Using a decision theoretic model of scientists’ time allocation between potential research projects I explain the fact that on average women scientists publish less research papers than men scientists. If scientists are incentivised to publish as many papers as possible, then it is necessary and sufficient for a productivity gap to arise that women scientists anticipate harsher treatment of their manuscripts than men scientists anticipate for their manuscripts. I present evidence that women do expect harsher treatment and that scientists’ are incentivised to publish as many papers as possible, and discuss some epistemological consequences of this conjecture.

Appendix: Proofs

To explain the formal model underlying the above claims, it is necessary to introduce some terminology. An agent p is a pair of two functions \(<G_{p}\), \(C_{p}{>}\), G: [0,1] \(\rightarrow \{0,1\}\) and C: [0,1] \(\rightarrow [0, \infty ]\). \(\hbox {G}_{p}\) tracks the minimal amount of effort p thinks they have to put into a project to get it published, and \(\hbox {C}_{p}\) specifies how much credit they expect to receive from a project given how much effort they have put into it, conditional on it being published. Each agent is faced with the following choice scenario. They have a fixed budget of time to allocate as effort spent on projects, and may distribute this effort between k options \(\{\mathcal {I}_{1}\ldots {\mathcal {I}}_{k}\}\). The set of options is called their associated idea set. Once chosen how to allocate their efforts a vector of length k is formed \(<\hbox {x}_{1}\ldots \hbox {x}_{k}>\) where \(\hbox {x}_{j}\) is the element of [0,1] allocated to \({\mathcal {I}}_{j}\), with the researcher’s time budget to allocate being 1. I call this vector the agent’s research profile (henceforth abbreviated to RP). The function #(RP) outputs the set of all \(\hbox {x}\in \hbox {RP}\) s.t. \(\hbox {G}_{p}(\hbox {x})=1\). This is the set of projects the researcher believes will result in published papers. I refer to the numbers which are elements of RP by the variables x, y, z, and the index of the ideas they are allocated to by the variables i, j, k. For any \(\hbox {x}\in \)RP it accrues the credit generated by the composite function \(\hbox {G}_{p}(\hbox {x})\hbox {C}_{p}\)(x); which is to say however much credit \(\hbox {C}_{p}\) gives x providing G\(_{p}\)(x) is 1, and no credit otherwise. Let \(\cup _{p}(\hbox {RP}) = \sum _{1}^{k}\hbox {G}_{p}(\hbox {x}_{k})\hbox {C}_{p}(\hbox {x}_{k}\)).
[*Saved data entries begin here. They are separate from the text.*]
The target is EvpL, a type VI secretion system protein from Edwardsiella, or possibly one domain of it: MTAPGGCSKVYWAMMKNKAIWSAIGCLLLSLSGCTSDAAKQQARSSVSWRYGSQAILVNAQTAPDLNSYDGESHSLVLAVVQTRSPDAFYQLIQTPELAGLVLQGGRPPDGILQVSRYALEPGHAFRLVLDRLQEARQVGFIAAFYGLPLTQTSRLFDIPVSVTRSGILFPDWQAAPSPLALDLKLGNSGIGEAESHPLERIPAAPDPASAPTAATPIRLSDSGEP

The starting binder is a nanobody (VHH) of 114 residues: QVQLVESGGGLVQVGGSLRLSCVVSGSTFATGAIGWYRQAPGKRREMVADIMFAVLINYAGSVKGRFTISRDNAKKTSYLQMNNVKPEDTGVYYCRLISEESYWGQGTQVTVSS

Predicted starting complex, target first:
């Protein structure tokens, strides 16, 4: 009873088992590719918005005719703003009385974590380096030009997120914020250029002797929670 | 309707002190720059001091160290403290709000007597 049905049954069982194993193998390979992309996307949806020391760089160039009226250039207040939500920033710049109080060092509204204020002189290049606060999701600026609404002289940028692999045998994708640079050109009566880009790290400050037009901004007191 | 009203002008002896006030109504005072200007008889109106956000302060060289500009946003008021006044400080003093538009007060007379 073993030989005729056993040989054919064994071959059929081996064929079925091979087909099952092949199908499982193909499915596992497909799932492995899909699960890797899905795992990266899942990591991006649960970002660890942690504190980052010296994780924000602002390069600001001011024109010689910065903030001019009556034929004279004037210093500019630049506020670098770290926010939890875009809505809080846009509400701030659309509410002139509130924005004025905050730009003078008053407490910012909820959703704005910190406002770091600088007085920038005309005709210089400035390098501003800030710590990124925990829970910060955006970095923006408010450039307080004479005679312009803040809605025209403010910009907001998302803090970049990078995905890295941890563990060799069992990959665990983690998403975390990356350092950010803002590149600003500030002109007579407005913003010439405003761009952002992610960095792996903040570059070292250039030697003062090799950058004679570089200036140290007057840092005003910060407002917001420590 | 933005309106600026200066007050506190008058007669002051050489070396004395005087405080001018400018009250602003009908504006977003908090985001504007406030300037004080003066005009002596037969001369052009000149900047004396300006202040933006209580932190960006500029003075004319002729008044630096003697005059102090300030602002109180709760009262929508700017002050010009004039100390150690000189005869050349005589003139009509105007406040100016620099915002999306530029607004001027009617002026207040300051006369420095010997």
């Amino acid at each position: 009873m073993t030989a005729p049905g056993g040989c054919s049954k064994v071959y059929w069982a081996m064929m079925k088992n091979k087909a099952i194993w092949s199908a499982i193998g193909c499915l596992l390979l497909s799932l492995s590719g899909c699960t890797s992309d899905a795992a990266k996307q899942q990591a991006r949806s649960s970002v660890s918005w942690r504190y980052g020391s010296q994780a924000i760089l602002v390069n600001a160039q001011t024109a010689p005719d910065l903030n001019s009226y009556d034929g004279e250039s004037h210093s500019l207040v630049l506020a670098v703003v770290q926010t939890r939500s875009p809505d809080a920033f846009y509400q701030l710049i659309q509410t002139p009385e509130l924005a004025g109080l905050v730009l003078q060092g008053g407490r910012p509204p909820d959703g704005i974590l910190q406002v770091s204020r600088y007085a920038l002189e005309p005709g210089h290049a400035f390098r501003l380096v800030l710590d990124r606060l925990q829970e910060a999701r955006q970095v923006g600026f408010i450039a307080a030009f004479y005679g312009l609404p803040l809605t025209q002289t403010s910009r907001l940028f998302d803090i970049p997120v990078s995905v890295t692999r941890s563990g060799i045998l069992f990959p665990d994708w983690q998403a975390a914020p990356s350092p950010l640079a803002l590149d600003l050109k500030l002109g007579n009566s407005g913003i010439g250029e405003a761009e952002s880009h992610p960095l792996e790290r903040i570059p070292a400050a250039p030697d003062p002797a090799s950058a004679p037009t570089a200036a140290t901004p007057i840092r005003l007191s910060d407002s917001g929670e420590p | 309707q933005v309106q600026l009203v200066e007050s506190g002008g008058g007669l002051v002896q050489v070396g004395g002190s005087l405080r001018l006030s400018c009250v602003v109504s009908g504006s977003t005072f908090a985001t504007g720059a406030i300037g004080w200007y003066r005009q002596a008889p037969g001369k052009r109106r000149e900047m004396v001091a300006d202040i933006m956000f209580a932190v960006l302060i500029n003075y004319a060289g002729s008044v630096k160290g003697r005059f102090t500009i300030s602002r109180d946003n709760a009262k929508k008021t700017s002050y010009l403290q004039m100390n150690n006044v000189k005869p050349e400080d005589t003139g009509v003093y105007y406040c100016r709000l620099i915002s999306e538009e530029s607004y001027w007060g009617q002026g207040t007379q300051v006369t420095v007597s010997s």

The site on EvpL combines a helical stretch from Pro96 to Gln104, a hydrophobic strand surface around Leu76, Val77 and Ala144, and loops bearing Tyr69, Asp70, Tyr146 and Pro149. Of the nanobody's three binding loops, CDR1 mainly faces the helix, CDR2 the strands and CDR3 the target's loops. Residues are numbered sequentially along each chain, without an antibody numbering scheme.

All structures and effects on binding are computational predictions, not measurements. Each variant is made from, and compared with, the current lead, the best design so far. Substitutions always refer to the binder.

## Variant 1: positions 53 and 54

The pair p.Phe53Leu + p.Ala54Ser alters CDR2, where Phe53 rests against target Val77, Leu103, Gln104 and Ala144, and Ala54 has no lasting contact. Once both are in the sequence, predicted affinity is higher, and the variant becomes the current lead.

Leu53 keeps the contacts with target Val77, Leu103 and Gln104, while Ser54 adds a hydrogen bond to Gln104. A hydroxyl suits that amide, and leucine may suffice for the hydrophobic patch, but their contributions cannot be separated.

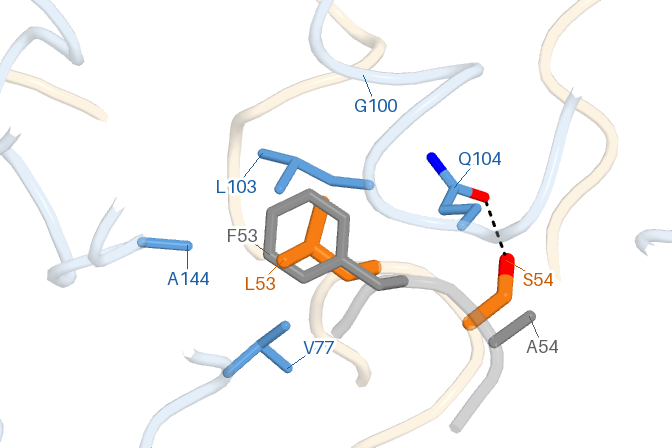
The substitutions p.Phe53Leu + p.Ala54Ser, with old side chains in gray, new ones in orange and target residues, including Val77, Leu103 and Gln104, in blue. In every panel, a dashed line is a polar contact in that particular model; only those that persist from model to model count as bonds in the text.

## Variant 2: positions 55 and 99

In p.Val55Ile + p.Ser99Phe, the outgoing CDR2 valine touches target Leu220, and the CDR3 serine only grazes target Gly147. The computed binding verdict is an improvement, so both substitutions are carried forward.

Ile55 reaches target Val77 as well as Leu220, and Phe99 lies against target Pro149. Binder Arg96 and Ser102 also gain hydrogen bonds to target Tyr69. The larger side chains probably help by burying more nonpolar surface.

If \(\cup _{p}(\hbox {RP}) >\cup _{p}\)(RP′) then say that \(\hbox {RP}>{\hbox {RP}}^{\prime}\). A parameterisation of the model consists of specifying the number of agents, the cardinality of their associated idea sets, and each agent’s G and C functions.

The three assumptions from Sect. 3 can now be stated formally.

Axiom 1

(Analytic Egalitarianism) In any parameterisation of the model, all agents are associated with the same cardinality idea sets.

Axiom 2

(Idea Homogeneity) All ideas have the same potential to generate credit. This can be broken into two parts

1. a.

   Agents believe all ideas require the same amount of time allocated to them in order to be published. I.e. For all agents \(\exists \hbox {x}\in \)[0.1] s.t. \(\forall \hbox {i }\in \) \([{\mathcal {I}}_{1}\ldots {\mathcal {I}}_{k}]\), \(\forall \hbox {y }\in \) [0,1] \(((\hbox {y}\ge \hbox {x} \rightarrow \hbox {G}(\hbox {y}_{i})=1)\) & \((\hbox {y}<\hbox {x} \rightarrow \hbox {G}(\hbox {y}_{i})=0))\)

2. b.

   For any two ideas with differing amount of effort allocated to them, the idea that has more time allocated to it generates more credit. \(\forall \hbox {i}\forall \hbox {j }\in [{\mathcal {I}}_{1}\ldots {\mathcal {I}}_{k}]\,\forall \hbox {y }\in \) [0,1] \((\hbox {x}>\hbox {y} \rightarrow \hbox {C}(\hbox {x}_{i})>\hbox {C}(\hbox {y}_{j}\)))

Axiom 3

(Credit Maximisation) Agents which to accrue as much credit to themselves as possible. I.e. Agents select an RP so as to maximise the value of \(\cup \)(RP).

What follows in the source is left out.